Data entries:
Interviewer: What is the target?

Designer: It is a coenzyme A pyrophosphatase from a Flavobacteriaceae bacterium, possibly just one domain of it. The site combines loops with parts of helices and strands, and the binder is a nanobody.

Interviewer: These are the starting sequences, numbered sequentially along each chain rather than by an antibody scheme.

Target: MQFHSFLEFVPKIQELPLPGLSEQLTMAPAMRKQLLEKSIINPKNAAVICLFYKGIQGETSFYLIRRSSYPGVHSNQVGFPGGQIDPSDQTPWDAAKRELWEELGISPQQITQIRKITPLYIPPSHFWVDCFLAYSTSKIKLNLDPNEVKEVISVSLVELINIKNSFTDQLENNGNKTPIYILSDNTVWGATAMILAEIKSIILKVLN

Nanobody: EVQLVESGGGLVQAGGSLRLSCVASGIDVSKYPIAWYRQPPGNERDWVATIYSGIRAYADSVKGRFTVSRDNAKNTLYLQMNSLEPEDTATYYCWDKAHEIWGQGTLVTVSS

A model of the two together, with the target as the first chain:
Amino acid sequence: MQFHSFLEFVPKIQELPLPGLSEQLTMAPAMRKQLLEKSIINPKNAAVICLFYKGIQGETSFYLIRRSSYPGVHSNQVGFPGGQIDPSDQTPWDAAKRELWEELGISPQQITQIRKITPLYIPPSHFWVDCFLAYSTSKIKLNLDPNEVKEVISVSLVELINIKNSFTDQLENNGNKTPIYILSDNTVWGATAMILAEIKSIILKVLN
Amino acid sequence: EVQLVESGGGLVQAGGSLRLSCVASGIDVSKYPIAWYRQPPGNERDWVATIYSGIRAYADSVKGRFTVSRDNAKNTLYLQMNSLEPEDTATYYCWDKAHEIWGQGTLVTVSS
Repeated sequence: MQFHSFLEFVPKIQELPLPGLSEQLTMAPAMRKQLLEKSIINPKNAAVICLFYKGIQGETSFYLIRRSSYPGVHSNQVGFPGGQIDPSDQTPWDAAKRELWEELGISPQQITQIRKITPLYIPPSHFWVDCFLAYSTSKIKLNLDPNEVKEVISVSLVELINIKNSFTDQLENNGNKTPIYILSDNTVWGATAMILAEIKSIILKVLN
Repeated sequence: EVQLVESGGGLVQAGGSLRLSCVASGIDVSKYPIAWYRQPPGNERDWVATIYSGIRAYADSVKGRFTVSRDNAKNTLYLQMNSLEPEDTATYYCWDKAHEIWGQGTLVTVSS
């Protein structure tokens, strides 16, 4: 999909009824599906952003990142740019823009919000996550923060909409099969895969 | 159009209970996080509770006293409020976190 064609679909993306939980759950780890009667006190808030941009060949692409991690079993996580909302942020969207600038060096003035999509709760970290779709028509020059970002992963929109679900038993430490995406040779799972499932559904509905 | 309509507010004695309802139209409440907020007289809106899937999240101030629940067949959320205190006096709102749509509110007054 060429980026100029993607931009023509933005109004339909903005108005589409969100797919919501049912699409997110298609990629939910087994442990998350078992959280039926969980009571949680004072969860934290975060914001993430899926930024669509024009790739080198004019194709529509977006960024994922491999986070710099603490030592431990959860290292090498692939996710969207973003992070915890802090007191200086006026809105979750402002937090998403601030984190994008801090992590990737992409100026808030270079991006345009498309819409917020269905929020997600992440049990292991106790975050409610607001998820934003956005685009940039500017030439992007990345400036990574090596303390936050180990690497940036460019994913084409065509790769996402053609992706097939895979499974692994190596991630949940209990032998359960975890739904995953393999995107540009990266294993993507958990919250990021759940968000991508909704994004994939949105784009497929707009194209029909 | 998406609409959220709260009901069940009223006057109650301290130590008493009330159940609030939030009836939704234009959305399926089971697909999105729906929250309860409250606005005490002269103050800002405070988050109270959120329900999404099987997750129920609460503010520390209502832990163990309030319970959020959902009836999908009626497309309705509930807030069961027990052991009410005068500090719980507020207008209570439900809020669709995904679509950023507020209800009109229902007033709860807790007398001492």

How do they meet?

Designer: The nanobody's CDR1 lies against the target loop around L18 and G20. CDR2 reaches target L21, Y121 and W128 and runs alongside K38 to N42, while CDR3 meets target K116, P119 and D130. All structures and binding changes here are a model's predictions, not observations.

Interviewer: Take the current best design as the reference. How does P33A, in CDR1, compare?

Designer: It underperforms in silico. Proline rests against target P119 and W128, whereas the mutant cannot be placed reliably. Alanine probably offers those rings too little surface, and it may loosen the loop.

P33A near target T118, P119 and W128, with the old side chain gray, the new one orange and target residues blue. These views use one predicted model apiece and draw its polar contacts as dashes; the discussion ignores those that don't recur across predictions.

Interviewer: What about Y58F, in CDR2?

### Task statement
Every line of the records should be reproduced exactly.

### Output of the exercise
Interviewer: What is the target?

Designer: It is a coenzyme A pyrophosphatase from a Flavobacteriaceae bacterium, possibly just one domain of it. The site combines loops with parts of helices and strands, and the binder is a nanobody.

Interviewer: These are the starting sequences, numbered sequentially along each chain rather than by an antibody scheme.

Target: MQFHSFLEFVPKIQELPLPGLSEQLTMAPAMRKQLLEKSIINPKNAAVICLFYKGIQGETSFYLIRRSSYPGVHSNQVGFPGGQIDPSDQTPWDAAKRELWEELGISPQQITQIRKITPLYIPPSHFWVDCFLAYSTSKIKLNLDPNEVKEVISVSLVELINIKNSFTDQLENNGNKTPIYILSDNTVWGATAMILAEIKSIILKVLN

Nanobody: EVQLVESGGGLVQAGGSLRLSCVASGIDVSKYPIAWYRQPPGNERDWVATIYSGIRAYADSVKGRFTVSRDNAKNTLYLQMNSLEPEDTATYYCWDKAHEIWGQGTLVTVSS

A model of the two together, with the target as the first chain:
Amino acid sequence: MQFHSFLEFVPKIQELPLPGLSEQLTMAPAMRKQLLEKSIINPKNAAVICLFYKGIQGETSFYLIRRSSYPGVHSNQVGFPGGQIDPSDQTPWDAAKRELWEELGISPQQITQIRKITPLYIPPSHFWVDCFLAYSTSKIKLNLDPNEVKEVISVSLVELINIKNSFTDQLENNGNKTPIYILSDNTVWGATAMILAEIKSIILKVLN
Amino acid sequence: EVQLVESGGGLVQAGGSLRLSCVASGIDVSKYPIAWYRQPPGNERDWVATIYSGIRAYADSVKGRFTVSRDNAKNTLYLQMNSLEPEDTATYYCWDKAHEIWGQGTLVTVSS
Repeated sequence: MQFHSFLEFVPKIQELPLPGLSEQLTMAPAMRKQLLEKSIINPKNAAVICLFYKGIQGETSFYLIRRSSYPGVHSNQVGFPGGQIDPSDQTPWDAAKRELWEELGISPQQITQIRKITPLYIPPSHFWVDCFLAYSTSKIKLNLDPNEVKEVISVSLVELINIKNSFTDQLENNGNKTPIYILSDNTVWGATAMILAEIKSIILKVLN
Repeated sequence: EVQLVESGGGLVQAGGSLRLSCVASGIDVSKYPIAWYRQPPGNERDWVATIYSGIRAYADSVKGRFTVSRDNAKNTLYLQMNSLEPEDTATYYCWDKAHEIWGQGTLVTVSS
């Protein structure tokens, strides 16, 4: 999909009824599906952003990142740019823009919000996550923060909409099969895969 | 159009209970996080509770006293409020976190 064609679909993306939980759950780890009667006190808030941009060949692409991690079993996580909302942020969207600038060096003035999509709760970290779709028509020059970002992963929109679900038993430490995406040779799972499932559904509905 | 309509507010004695309802139209409440907020007289809106899937999240101030629940067949959320205190006096709102749509509110007054 060429980026100029993607931009023509933005109004339909903005108005589409969100797919919501049912699409997110298609990629939910087994442990998350078992959280039926969980009571949680004072969860934290975060914001993430899926930024669509024009790739080198004019194709529509977006960024994922491999986070710099603490030592431990959860290292090498692939996710969207973003992070915890802090007191200086006026809105979750402002937090998403601030984190994008801090992590990737992409100026808030270079991006345009498309819409917020269905929020997600992440049990292991106790975050409610607001998820934003956005685009940039500017030439992007990345400036990574090596303390936050180990690497940036460019994913084409065509790769996402053609992706097939895979499974692994190596991630949940209990032998359960975890739904995953393999995107540009990266294993993507958990919250990021759940968000991508909704994004994939949105784009497929707009194209029909 | 998406609409959220709260009901069940009223006057109650301290130590008493009330159940609030939030009836939704234009959305399926089971697909999105729906929250309860409250606005005490002269103050800002405070988050109270959120329900999404099987997750129920609460503010520390209502832990163990309030319970959020959902009836999908009626497309309705509930807030069961027990052991009410005068500090719980507020207008209570439900809020669709995904679509950023507020209800009109229902007033709860807790007398001492």

How do they meet?

Designer: The nanobody's CDR1 lies against the target loop around L18 and G20. CDR2 reaches target L21, Y121 and W128 and runs alongside K38 to N42, while CDR3 meets target K116, P119 and D130. All structures and binding changes here are a model's predictions, not observations.

Interviewer: Take the current best design as the reference. How does P33A, in CDR1, compare?

Designer: It underperforms in silico. Proline rests against target P119 and W128, whereas the mutant cannot be placed reliably. Alanine probably offers those rings too little surface, and it may loosen the loop.

P33A near target T118, P119 and W128, with the old side chain gray, the new one orange and target residues blue. These views use one predicted model apiece and draw its polar contacts as dashes; the discussion ignores those that don't recur across predictions.

Interviewer: What about Y58F, in CDR2?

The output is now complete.